Zircon (ZrSiO4) is arguably the single most powerful mineral for elucidating the evolution of the continental crust. The proposal will take advantage of the ability of zircon to record the temperature history of magma generated in the crust. We will specifically target granites produced in the period of earth history at approximately 1.05 billion years ago (the Grenville orogenic event). Our prior research demonstrated that this is a unique episode for generation of large volumes of exceptionally hot (900-1100 oC) granitic magma.
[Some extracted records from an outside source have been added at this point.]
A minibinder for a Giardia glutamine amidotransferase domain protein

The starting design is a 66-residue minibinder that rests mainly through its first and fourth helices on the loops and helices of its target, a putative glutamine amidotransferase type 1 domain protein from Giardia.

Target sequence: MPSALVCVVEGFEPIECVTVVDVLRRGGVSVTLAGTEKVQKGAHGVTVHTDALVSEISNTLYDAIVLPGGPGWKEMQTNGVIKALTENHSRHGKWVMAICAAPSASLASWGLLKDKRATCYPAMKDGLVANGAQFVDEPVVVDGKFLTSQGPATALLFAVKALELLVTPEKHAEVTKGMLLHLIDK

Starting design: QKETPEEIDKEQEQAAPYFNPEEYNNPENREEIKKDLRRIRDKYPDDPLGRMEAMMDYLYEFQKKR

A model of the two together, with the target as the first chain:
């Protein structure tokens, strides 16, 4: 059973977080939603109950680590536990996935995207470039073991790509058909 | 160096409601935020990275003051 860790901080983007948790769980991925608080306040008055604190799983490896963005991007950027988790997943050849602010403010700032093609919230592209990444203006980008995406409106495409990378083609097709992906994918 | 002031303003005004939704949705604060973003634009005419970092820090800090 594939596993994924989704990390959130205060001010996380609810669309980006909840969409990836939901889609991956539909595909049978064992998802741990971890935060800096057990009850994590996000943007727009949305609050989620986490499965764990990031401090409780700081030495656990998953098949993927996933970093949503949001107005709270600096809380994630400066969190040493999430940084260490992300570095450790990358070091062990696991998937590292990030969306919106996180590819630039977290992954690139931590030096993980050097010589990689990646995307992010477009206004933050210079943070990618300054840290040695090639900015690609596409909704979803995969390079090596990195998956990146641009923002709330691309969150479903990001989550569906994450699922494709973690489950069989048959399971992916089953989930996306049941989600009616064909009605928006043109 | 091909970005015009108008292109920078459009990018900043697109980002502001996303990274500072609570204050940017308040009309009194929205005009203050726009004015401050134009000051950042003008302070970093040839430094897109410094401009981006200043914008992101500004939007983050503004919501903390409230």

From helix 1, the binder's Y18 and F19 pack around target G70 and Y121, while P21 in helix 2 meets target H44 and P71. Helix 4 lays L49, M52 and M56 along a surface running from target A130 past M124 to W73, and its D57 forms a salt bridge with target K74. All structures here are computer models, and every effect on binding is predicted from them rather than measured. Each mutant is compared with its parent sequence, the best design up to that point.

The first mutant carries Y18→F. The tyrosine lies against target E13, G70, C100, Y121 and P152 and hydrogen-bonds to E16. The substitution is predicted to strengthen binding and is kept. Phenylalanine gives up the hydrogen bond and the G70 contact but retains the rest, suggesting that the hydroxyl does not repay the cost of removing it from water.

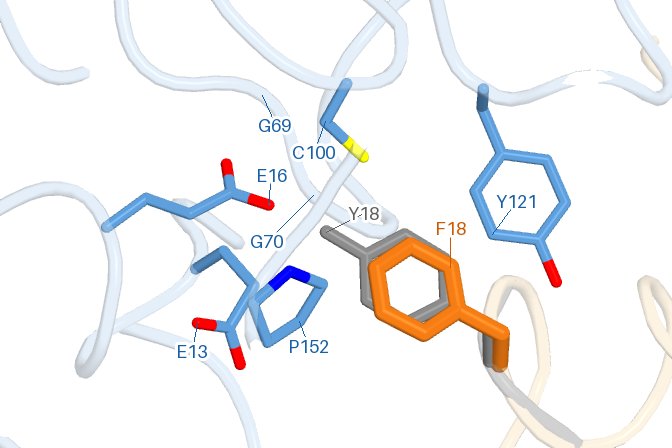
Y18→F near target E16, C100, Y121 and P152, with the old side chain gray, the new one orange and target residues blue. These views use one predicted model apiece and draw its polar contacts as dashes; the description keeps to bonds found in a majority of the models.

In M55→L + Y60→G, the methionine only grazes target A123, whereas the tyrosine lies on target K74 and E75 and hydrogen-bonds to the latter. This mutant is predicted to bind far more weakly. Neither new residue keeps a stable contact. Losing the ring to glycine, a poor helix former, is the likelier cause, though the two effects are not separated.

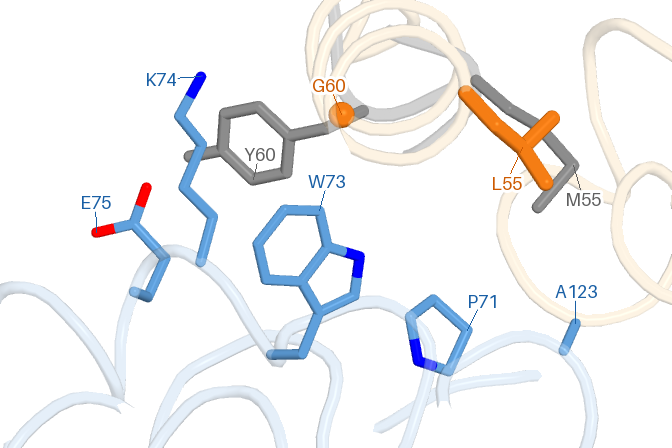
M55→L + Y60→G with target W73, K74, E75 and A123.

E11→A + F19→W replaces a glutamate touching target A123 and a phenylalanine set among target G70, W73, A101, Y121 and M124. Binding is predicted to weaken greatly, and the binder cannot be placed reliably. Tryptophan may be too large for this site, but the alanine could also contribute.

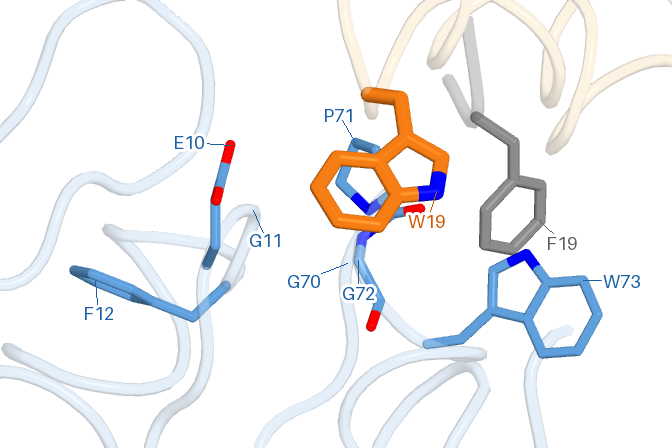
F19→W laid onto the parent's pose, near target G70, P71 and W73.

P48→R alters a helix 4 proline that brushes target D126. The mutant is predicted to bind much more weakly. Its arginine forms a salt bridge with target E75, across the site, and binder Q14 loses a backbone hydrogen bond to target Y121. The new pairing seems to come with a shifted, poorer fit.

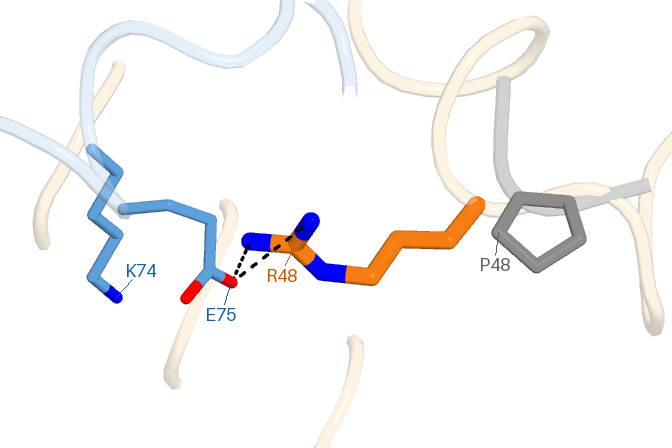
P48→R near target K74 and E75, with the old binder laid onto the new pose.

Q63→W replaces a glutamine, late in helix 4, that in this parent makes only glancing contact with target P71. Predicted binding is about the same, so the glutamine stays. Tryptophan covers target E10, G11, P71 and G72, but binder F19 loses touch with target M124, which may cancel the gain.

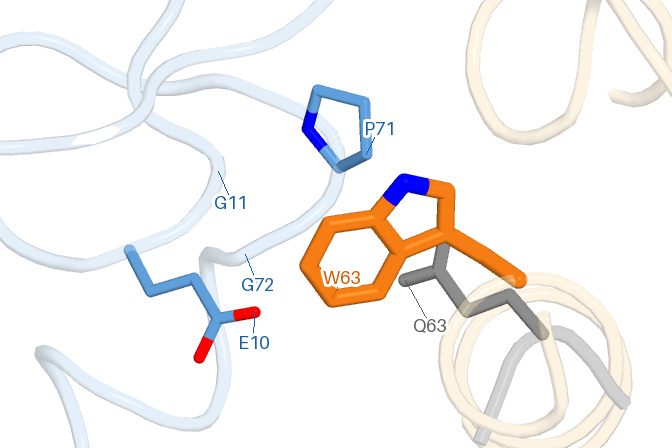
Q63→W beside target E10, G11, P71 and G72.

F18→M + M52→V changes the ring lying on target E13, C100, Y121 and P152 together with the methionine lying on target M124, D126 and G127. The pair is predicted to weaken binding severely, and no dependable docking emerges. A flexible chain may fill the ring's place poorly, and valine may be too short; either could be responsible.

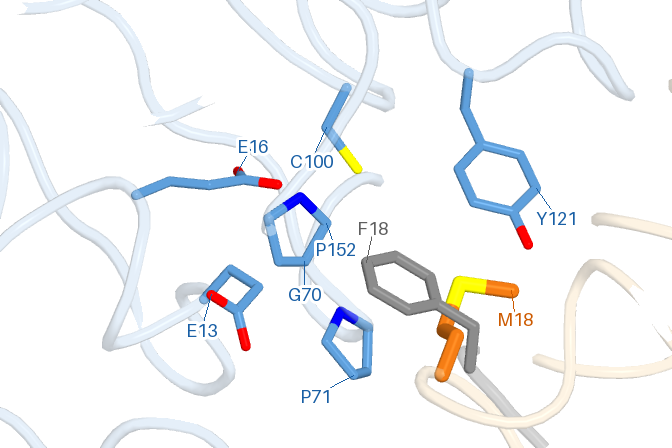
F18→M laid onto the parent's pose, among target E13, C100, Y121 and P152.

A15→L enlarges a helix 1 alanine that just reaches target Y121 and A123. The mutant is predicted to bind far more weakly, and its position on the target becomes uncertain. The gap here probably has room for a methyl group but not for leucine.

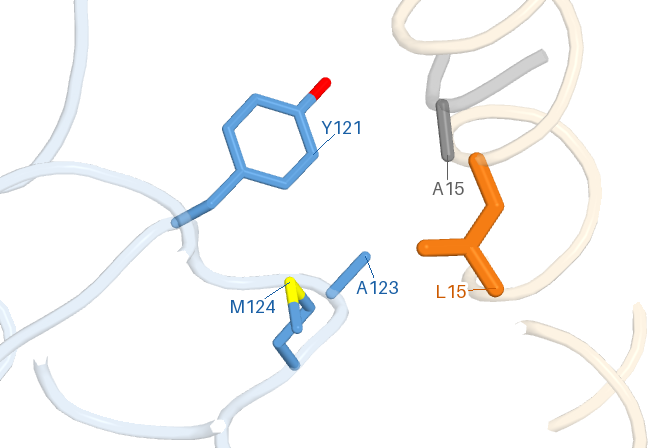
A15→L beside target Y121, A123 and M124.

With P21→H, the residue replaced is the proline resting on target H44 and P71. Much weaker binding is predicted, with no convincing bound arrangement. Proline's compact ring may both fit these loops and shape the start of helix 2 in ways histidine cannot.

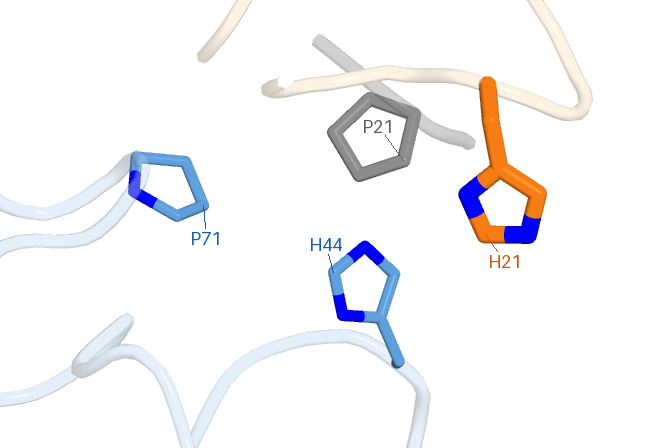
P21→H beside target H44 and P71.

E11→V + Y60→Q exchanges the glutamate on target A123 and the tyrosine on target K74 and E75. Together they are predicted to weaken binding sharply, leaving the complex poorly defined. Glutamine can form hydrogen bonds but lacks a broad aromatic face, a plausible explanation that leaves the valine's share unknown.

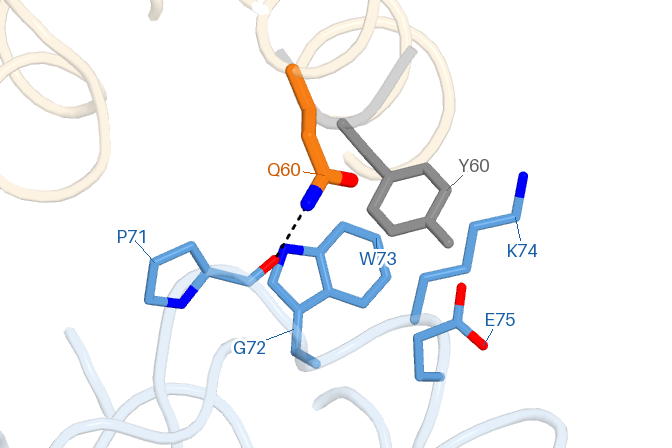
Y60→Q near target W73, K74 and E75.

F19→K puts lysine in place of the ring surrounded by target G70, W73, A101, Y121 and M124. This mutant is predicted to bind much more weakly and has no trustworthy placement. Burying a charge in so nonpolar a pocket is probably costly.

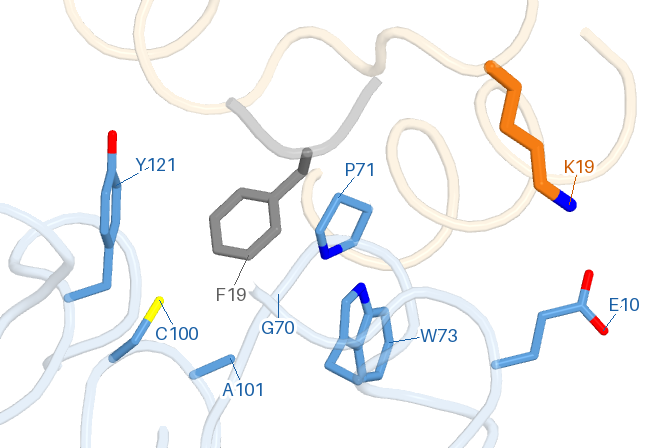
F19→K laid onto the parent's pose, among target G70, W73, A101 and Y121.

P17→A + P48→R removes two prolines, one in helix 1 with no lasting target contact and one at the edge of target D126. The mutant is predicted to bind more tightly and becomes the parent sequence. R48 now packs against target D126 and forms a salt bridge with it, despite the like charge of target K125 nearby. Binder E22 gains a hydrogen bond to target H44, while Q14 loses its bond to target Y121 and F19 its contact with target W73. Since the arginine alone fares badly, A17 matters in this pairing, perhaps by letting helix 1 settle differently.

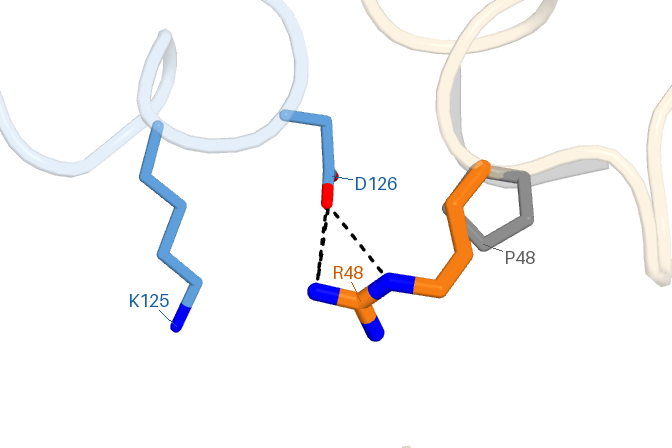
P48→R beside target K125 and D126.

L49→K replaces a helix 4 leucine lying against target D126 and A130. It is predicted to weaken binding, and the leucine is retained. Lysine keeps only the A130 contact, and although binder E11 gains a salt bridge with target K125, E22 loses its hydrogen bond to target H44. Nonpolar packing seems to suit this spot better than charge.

The fingerprint of these hot granites includes high zirconium contents and conspicuously high modal abundance of zircon that does not contain xenocrysts of prior zircon (i.e., the zircon is not recycled from other crustal rocks and represents a primary chemical/mineralogic feature of the granites). Preliminary chemical analysis of the zircon in the hot granites demonstrates that the zircon also has high titanium contents, which prove high zircon crystallization temperatures. Computer modeling of the crystallization history of the high zirconium granites also demonstrates that zircon begins crystallization at ~1000 oC. The important insight from these preliminary results regarding the evolution of the Earth?s crust is that there must be unique lithospheric conditions in order to generate such hot granites. The proposed research will target for study a much larger suite of granites from the Grenville Blue Ridge Province in eastern North America (Shenandoah massif, Virginia) where we have identified a terrane-wide occurrence of high zirconium granites. The purpose of the research is to more thoroughly elucidate the temperature history of the Grenville granite suite and examine in detail the chemical and textural relationship of zircon to the bulk rock chemistry and modal mineralogy, in order to more precisely ascertain the conditions at which the zircon crystallized. We will conduct whole rock geochemical analysis, crystallization modeling using the program rhyoliteMELTS, cathodolomuninescence imaging of individual zircon grains to explore for potential xenocrysts, and ion microprobe analysis of trace elements and isotopes in zircon. The research will be conducted by graduate and undergraduate students from the collaborating institutions, providing critical training for future geoscientists.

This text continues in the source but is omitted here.